Reacting to the Nov. 8 International Atomic Energy Agency (IAEA) report—which confirmed that Iran has been secretly developing its nuclear program since 2003—Ros-Lehtinen whispered into the microphone “What a surprise!” The IAEA Board of Governors, she said, passed a “toothless resolution” with no deadlines or consequences for Iran—just rhetoric.
Mocking those concerned with the cutting of funding to UNESCO, Ros-Lehtinen said “Oh, UNESCO, what about the children?”
“We’ve got to take off our rose-colored glasses,” she said.
Rep. Bachmann told the crowd that when Israel looks at the White House today, it “does not see a friend.” President Obama has been “ambiguous” with Iran and has given the country the “luxury of time” in developing its nuclear program, she said.
The Minnesota legislator added that if she were elected president, “Jerusalem will never be divided.”
“Not one inch of Israel will ever be on the chopping block,” she said.
Also on hand from Congress was New York Republican Bob Turner, who won a special election in September to replace the disgraced Anthony Weiner and is the first Republican to represent his Brooklyn/Queens district since 1923. Turner said in an interview that this next year “is going to be extremely important in seeing how the Muslim Brotherhood moves and how this so-called Arab Spring develops.”
“We need a stronger leadership in Washington,” Turner told JointMedia News Service. “Israel isn’t simply a friend and a fellow democracy, they are a strategic military partnership central to world peace in the Middle East.”
Turner said recent anti-Semitism in the Brooklyn portion of his district—including the torching of three cars and painted swastikas—“serves as a reminder that hatred still exists and it’s strong, and it’s right here in our midst, so we need a united front, we need to be aware of it, and we need to fight it at every level.”
ZOA's Klein stressed that Israel will survive and thrive even without achieving peace with the Arabs, as it has since 1948. Holding up a map of the Middle East—with Israel, one eighth of one percent of the region, in blue, and 23 Arab countries in orange—he asked “Who are they (the U.S. administration) asking to give up the land?”

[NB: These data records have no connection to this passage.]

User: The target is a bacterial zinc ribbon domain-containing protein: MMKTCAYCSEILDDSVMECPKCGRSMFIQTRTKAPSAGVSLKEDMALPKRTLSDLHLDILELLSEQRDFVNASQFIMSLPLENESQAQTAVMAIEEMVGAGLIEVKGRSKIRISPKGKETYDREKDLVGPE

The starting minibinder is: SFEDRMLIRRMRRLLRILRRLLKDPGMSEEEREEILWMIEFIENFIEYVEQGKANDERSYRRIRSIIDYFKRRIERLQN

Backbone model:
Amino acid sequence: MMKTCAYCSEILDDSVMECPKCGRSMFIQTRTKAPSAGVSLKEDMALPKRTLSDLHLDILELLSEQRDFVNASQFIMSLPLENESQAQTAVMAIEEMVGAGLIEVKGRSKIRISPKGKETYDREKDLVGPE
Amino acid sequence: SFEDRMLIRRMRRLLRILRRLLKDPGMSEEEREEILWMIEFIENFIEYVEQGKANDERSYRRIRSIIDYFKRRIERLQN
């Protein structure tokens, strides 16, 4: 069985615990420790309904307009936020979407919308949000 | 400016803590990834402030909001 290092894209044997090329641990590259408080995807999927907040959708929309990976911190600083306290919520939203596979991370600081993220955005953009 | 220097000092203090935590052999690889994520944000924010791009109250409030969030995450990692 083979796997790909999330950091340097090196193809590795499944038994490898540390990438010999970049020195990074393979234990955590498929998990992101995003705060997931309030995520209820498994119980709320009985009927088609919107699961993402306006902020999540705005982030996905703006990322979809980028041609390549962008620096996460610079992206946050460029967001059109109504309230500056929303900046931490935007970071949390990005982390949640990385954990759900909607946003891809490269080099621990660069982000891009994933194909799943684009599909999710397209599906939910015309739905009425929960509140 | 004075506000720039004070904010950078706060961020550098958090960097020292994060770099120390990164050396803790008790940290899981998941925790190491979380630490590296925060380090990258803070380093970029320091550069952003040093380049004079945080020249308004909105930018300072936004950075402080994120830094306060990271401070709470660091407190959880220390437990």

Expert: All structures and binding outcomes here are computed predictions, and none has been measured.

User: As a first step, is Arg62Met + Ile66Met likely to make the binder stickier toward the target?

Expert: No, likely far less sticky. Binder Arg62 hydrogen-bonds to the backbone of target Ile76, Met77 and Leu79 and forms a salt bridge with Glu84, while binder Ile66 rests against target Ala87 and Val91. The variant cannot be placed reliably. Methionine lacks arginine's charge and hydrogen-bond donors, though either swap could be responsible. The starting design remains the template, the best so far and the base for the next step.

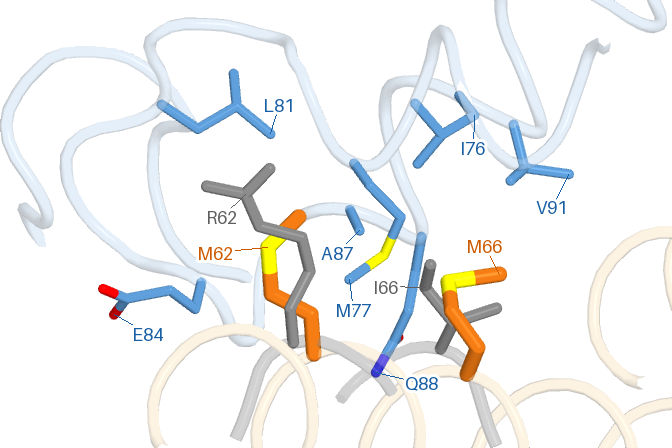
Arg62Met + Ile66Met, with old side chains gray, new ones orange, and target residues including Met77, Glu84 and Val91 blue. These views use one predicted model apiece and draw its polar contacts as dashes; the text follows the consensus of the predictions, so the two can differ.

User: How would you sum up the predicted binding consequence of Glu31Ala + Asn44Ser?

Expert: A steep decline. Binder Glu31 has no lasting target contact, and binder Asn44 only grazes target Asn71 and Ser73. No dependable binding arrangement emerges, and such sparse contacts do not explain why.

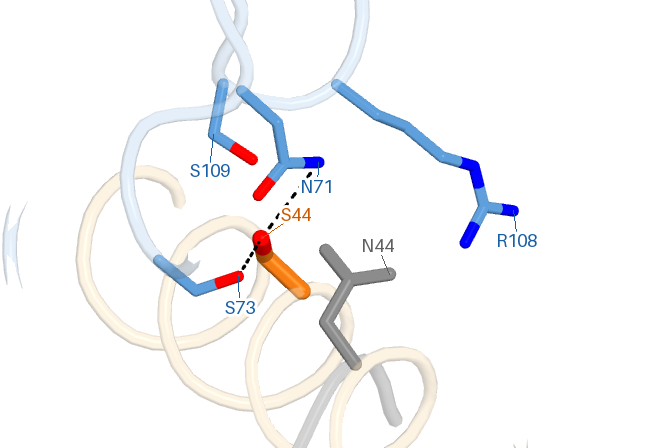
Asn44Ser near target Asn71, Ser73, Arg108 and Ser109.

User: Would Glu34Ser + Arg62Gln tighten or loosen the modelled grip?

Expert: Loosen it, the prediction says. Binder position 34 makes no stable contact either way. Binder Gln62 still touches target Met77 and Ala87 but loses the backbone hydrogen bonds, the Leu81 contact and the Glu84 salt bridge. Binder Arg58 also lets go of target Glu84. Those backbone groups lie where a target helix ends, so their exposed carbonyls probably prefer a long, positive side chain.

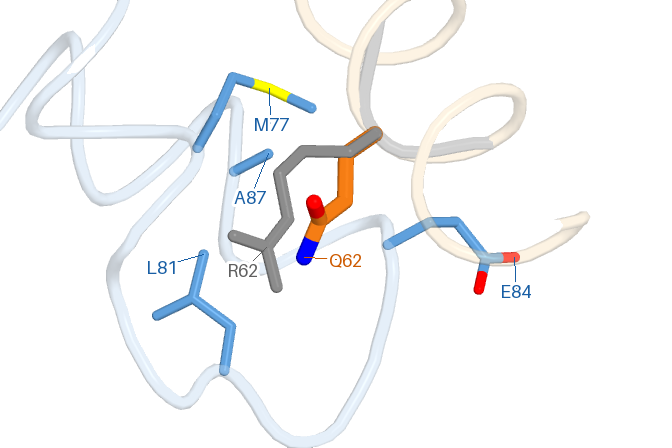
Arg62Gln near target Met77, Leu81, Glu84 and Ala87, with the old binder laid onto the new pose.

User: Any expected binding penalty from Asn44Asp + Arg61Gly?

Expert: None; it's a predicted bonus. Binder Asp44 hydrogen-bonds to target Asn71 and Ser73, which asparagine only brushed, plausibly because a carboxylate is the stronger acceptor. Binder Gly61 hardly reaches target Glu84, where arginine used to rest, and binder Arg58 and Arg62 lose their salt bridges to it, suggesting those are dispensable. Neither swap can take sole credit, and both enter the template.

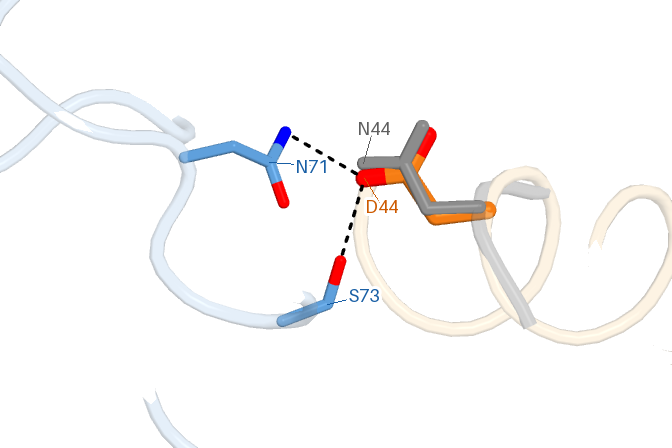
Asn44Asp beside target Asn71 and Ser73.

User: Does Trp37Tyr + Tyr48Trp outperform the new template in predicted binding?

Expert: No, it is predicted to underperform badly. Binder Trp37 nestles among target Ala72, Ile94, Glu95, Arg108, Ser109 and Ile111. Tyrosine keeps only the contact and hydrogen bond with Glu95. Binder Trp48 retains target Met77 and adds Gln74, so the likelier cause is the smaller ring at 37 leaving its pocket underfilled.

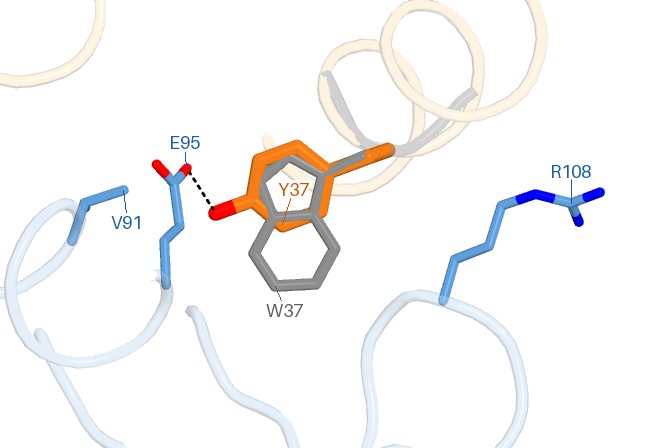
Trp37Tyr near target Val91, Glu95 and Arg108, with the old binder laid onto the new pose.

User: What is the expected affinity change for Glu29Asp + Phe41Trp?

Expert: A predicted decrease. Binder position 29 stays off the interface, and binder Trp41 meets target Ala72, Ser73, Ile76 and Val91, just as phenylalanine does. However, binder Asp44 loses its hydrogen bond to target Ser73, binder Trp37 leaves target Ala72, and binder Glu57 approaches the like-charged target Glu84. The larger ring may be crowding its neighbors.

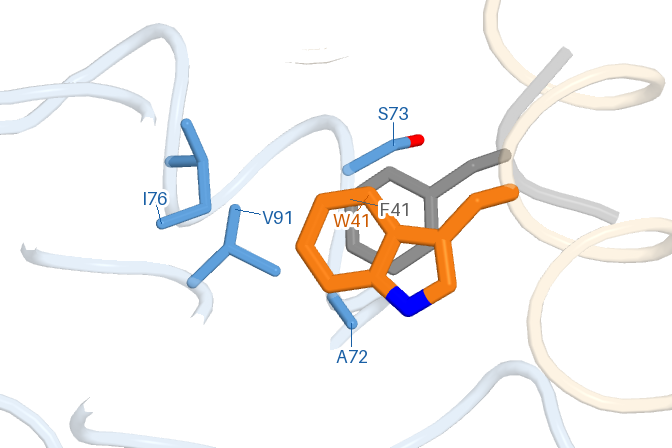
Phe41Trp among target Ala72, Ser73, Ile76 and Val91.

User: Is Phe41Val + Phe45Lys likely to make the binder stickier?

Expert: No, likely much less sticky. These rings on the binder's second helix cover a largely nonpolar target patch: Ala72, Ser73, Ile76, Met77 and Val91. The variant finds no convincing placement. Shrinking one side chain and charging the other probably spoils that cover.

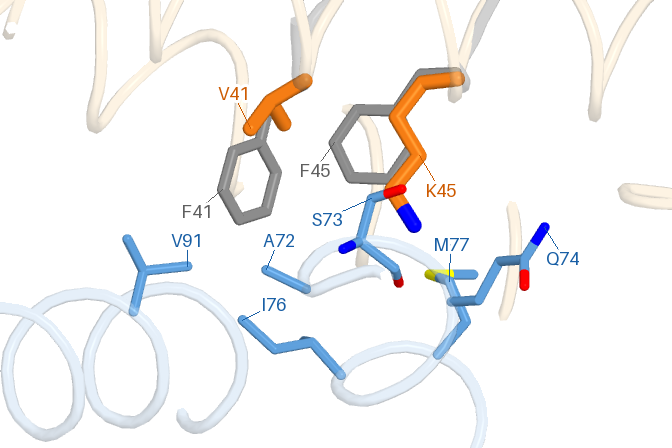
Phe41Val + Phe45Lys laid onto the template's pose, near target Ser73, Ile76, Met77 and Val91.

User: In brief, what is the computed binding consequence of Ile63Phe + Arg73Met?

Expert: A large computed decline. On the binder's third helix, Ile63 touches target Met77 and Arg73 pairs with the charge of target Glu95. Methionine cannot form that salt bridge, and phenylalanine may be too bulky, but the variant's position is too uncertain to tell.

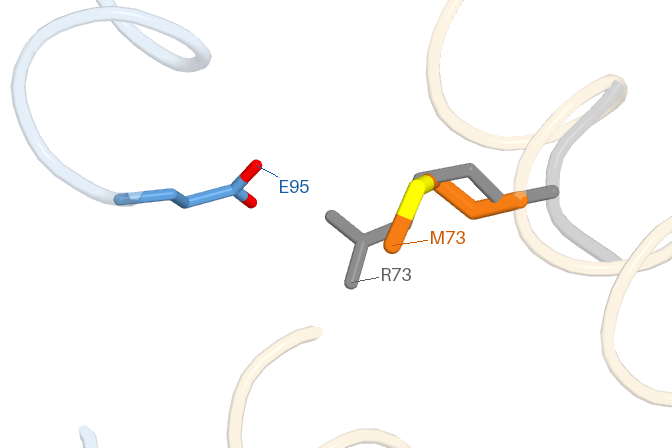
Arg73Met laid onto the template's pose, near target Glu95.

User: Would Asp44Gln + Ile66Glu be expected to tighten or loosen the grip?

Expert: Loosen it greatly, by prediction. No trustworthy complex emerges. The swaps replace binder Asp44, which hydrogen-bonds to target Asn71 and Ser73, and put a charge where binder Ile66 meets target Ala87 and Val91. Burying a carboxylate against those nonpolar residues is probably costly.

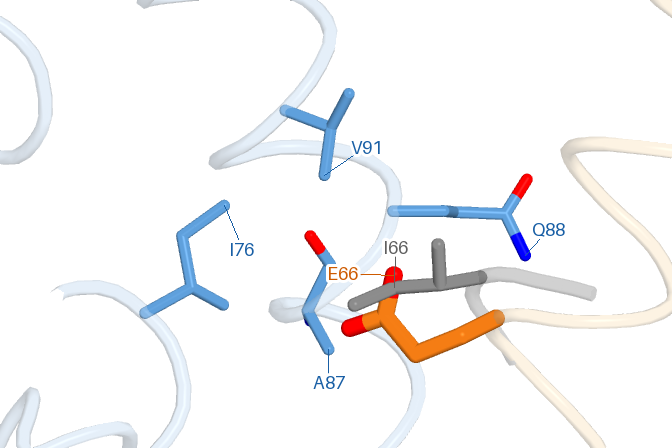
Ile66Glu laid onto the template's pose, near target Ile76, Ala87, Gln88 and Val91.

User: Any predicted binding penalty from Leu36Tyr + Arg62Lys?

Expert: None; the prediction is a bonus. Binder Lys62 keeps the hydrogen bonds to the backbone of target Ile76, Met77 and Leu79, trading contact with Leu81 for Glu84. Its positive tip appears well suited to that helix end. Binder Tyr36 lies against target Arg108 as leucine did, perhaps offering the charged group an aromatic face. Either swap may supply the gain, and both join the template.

Klein methodically reviewed a slew of statistics to back his case, including a poll in which 73 percent of Arabs said they support the murder of every Jew. The Hamas charter, which also calls for the murder of every Jew, is a “Nazi document,” he said.
In his interview with JointMedia News Service, Klein also focused on the numbers—citing Pew Research Center studies that revealed how 95-97 percent of Arabs in all Arab countries admit they hate Jews. Even 50 or 60 percent would be a nightmare, he said.
“No one understands that and knows that,” Klein said.
Jacob Kamaras is the Editor-in-Chief of JNS.